He was the eldest son of James Kirkpatrick, a colonel in the Madras Army, and grandson of the author James Kirkpatrick, M.D.. His father was in command of the troops at Fort Marlborough, Sumatra, in 1777, and returned home in 1779. He married Katherine, daughter of Alexander Monro, by whom he had three sons—William, George, in the Bombay civil service, and James Achilles. He died at Hollydale, Kent, in 1818, aged 89.

William Kirkpatrick, the eldest son, became a cadet in 1771, was appointed ensign in the Bengal Army on 17 January 1773, lieutenant 9 April 1777, captain 3 April 1781, and major 1 March 1794. He was Persian interpreter to Giles Stibbert, who was commander-in-chief in Bengal in 1777–9 and 1780–5, and prepared a Persian translation of the articles of war (printed 1782). Afterwards he was resident with Mahadji Scindia at Gwalior, and served on Lord Cornwallis's staff as Persian interpreter in the Third Anglo-Mysore War of 1790–1.

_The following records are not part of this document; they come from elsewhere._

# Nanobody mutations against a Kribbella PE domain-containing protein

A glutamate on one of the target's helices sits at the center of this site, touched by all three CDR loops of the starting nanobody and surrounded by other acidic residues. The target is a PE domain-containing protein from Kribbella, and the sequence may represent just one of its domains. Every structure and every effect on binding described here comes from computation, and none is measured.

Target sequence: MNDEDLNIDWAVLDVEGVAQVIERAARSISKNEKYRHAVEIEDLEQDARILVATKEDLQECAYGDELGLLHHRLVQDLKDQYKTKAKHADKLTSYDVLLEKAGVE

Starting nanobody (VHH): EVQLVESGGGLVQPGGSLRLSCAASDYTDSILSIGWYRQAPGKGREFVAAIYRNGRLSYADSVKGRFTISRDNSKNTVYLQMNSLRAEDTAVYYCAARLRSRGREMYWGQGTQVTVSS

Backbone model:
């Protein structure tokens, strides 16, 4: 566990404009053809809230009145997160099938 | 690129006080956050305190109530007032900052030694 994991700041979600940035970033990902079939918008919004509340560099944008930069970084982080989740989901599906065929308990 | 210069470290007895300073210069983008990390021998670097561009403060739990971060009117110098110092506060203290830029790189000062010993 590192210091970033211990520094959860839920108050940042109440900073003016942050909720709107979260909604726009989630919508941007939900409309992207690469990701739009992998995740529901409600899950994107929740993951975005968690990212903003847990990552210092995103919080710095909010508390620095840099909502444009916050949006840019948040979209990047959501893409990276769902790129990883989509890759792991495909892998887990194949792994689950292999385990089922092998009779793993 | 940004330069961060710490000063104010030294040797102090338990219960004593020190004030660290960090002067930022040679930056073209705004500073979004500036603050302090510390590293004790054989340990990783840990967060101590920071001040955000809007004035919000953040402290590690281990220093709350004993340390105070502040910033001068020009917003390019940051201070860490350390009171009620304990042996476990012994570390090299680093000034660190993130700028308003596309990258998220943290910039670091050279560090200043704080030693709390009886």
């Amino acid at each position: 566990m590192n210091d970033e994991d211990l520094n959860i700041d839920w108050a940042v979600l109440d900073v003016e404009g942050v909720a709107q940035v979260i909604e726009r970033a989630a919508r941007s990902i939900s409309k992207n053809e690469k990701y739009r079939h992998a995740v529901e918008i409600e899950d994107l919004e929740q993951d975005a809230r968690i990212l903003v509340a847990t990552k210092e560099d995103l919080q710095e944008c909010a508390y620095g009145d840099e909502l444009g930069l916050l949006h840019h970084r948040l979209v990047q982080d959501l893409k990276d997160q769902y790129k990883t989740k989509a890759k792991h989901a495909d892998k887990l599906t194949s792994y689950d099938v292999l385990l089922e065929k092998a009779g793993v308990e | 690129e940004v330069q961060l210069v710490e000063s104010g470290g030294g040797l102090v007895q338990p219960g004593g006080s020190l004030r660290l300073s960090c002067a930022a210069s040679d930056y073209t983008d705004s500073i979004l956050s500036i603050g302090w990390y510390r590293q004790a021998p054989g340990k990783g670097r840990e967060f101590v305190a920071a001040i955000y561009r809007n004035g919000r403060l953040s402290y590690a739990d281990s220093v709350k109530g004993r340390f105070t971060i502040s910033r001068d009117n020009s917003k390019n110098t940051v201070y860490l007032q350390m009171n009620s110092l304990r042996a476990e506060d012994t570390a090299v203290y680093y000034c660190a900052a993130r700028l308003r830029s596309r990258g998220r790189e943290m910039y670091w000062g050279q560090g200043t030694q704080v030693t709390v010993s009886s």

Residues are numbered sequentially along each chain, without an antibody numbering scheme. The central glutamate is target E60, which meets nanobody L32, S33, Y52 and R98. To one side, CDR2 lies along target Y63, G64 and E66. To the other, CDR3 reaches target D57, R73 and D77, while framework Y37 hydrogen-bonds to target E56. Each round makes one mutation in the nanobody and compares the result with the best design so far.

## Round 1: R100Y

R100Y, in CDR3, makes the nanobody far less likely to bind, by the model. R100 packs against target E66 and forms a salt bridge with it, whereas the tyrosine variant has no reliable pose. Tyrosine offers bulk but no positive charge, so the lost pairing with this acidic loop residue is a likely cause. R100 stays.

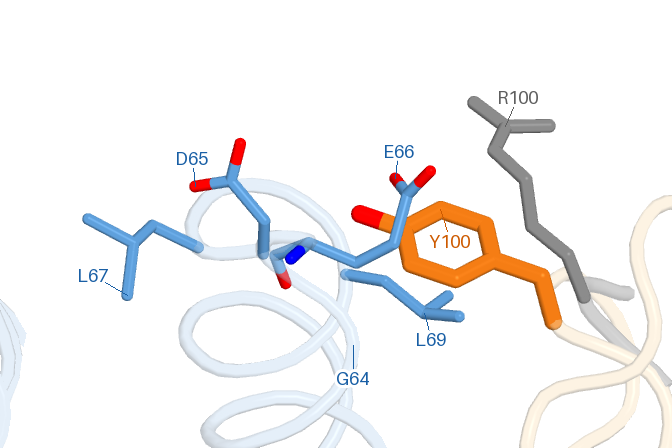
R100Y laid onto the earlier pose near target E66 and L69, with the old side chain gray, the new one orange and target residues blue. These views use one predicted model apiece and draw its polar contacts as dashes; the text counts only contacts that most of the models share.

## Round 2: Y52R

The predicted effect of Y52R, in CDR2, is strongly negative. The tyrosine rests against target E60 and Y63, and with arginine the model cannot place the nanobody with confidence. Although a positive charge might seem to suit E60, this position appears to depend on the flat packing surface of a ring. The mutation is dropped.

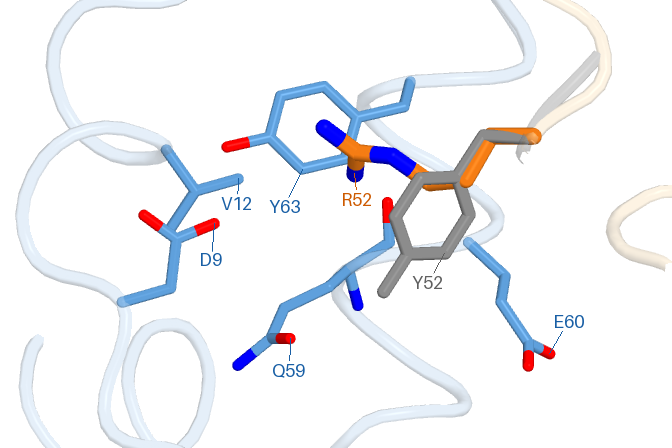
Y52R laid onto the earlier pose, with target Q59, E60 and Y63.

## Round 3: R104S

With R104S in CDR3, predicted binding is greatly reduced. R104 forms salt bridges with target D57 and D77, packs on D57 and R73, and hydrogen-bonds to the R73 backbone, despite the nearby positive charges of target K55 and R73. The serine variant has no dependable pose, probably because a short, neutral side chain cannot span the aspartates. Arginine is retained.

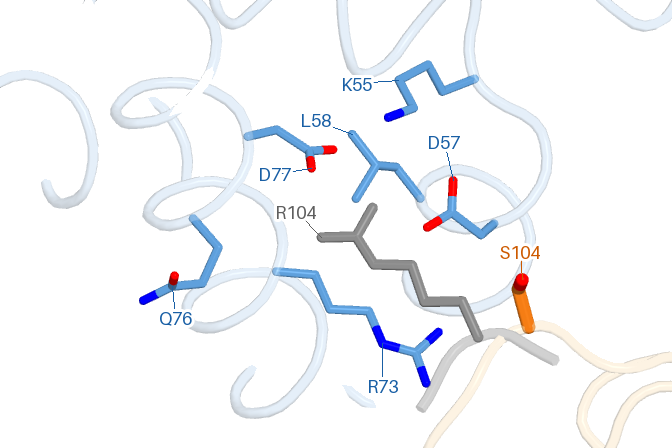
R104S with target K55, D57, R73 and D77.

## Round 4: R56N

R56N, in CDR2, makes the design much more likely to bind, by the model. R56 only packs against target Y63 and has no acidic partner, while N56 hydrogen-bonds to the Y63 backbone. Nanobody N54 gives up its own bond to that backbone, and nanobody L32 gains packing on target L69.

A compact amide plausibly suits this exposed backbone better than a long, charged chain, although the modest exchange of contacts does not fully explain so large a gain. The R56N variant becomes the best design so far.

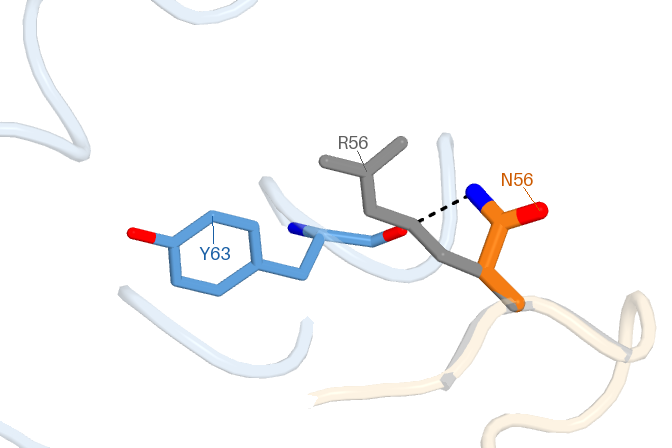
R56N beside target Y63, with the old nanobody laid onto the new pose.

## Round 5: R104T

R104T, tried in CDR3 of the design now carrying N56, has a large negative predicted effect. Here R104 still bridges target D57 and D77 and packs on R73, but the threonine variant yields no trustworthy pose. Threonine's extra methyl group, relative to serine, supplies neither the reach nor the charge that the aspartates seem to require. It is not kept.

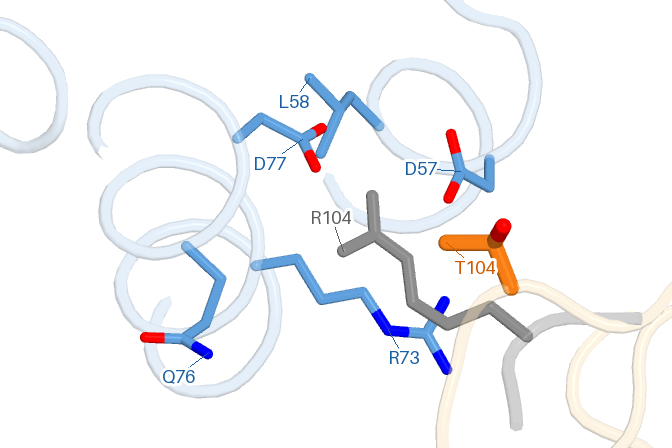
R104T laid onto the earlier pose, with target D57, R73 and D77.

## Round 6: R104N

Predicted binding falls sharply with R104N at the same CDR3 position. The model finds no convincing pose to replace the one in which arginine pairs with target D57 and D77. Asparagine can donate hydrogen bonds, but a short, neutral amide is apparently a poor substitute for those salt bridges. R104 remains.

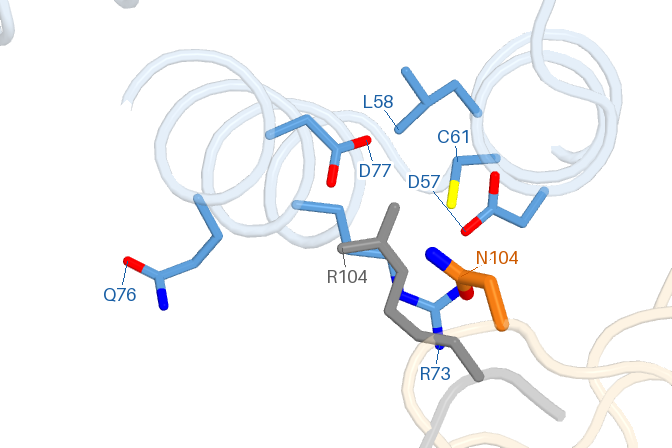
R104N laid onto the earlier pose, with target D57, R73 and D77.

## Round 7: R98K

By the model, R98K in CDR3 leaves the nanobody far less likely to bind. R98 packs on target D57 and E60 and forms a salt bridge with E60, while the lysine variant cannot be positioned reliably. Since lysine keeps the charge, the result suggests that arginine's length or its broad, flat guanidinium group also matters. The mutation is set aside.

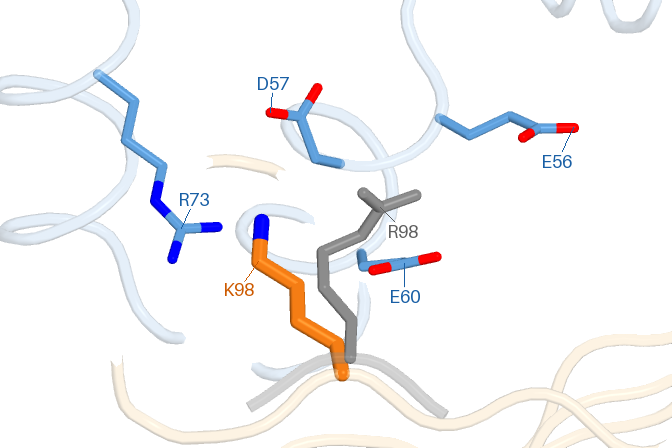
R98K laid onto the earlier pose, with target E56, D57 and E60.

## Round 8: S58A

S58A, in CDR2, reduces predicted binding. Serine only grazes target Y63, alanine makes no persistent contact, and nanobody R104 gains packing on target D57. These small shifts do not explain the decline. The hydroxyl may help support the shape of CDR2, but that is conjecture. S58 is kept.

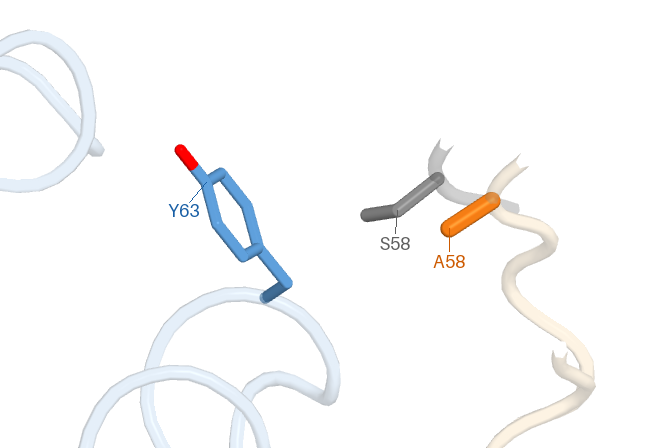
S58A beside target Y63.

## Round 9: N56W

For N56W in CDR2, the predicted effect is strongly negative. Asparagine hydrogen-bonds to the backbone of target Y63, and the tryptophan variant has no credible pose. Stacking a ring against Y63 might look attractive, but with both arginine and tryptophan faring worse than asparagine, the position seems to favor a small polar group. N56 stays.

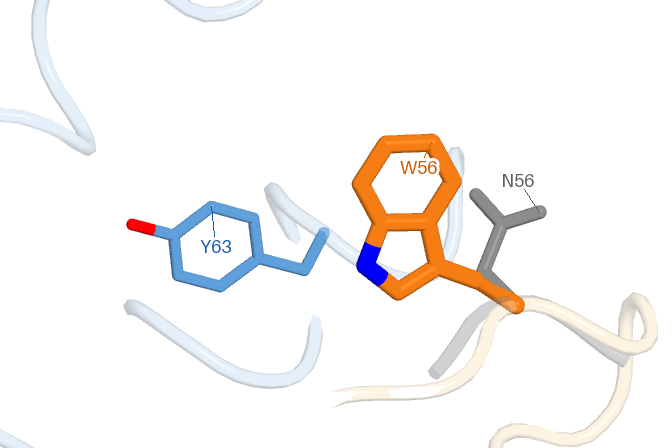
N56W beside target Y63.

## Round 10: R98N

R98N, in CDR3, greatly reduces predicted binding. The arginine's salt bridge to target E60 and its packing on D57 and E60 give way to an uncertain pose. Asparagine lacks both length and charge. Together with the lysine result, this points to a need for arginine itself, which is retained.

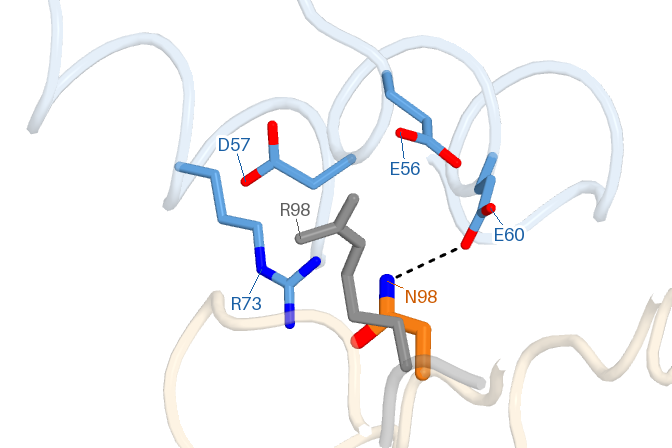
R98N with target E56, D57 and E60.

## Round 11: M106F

In 1793, after disputes between Nepal and Tibet, a Chinese army crossed Tibet and took up position near Kathmandu. The Nepalese sought the support of the East India Company, Cornwallis offered to mediate, and Kirkpatrick was sent on a mission to meet the Nepal's envoys at Patna. They went on to Nayakote, where the rulers of Nepal held court, and the British officers of the mission were the first to visit what was then an unknown mountain country.

In 1795 Kirkpatrick was appointed resident with the Nizam of Hyderabad, but in 1797 was invalided to the Cape, being replaced by his brother James Achilles Kirkpatrick. In Cape Town Kirkpatrick met Richard Wellesley, 1st Marquess Wellesley, who took him back to India with him as confidential military secretary. He was promoted lieutenant-colonel 12th native infantry 1 January 1798, lieutenant-colonel commandant 8th native infantry 30 June 1804, colonel 6th native infantry 25 April 1808, major-general 4 June 1811. In a despatch dated 10 January 1802, Wellesley declared himself indebted to Kirkpatrick for help against Tipu Sultan.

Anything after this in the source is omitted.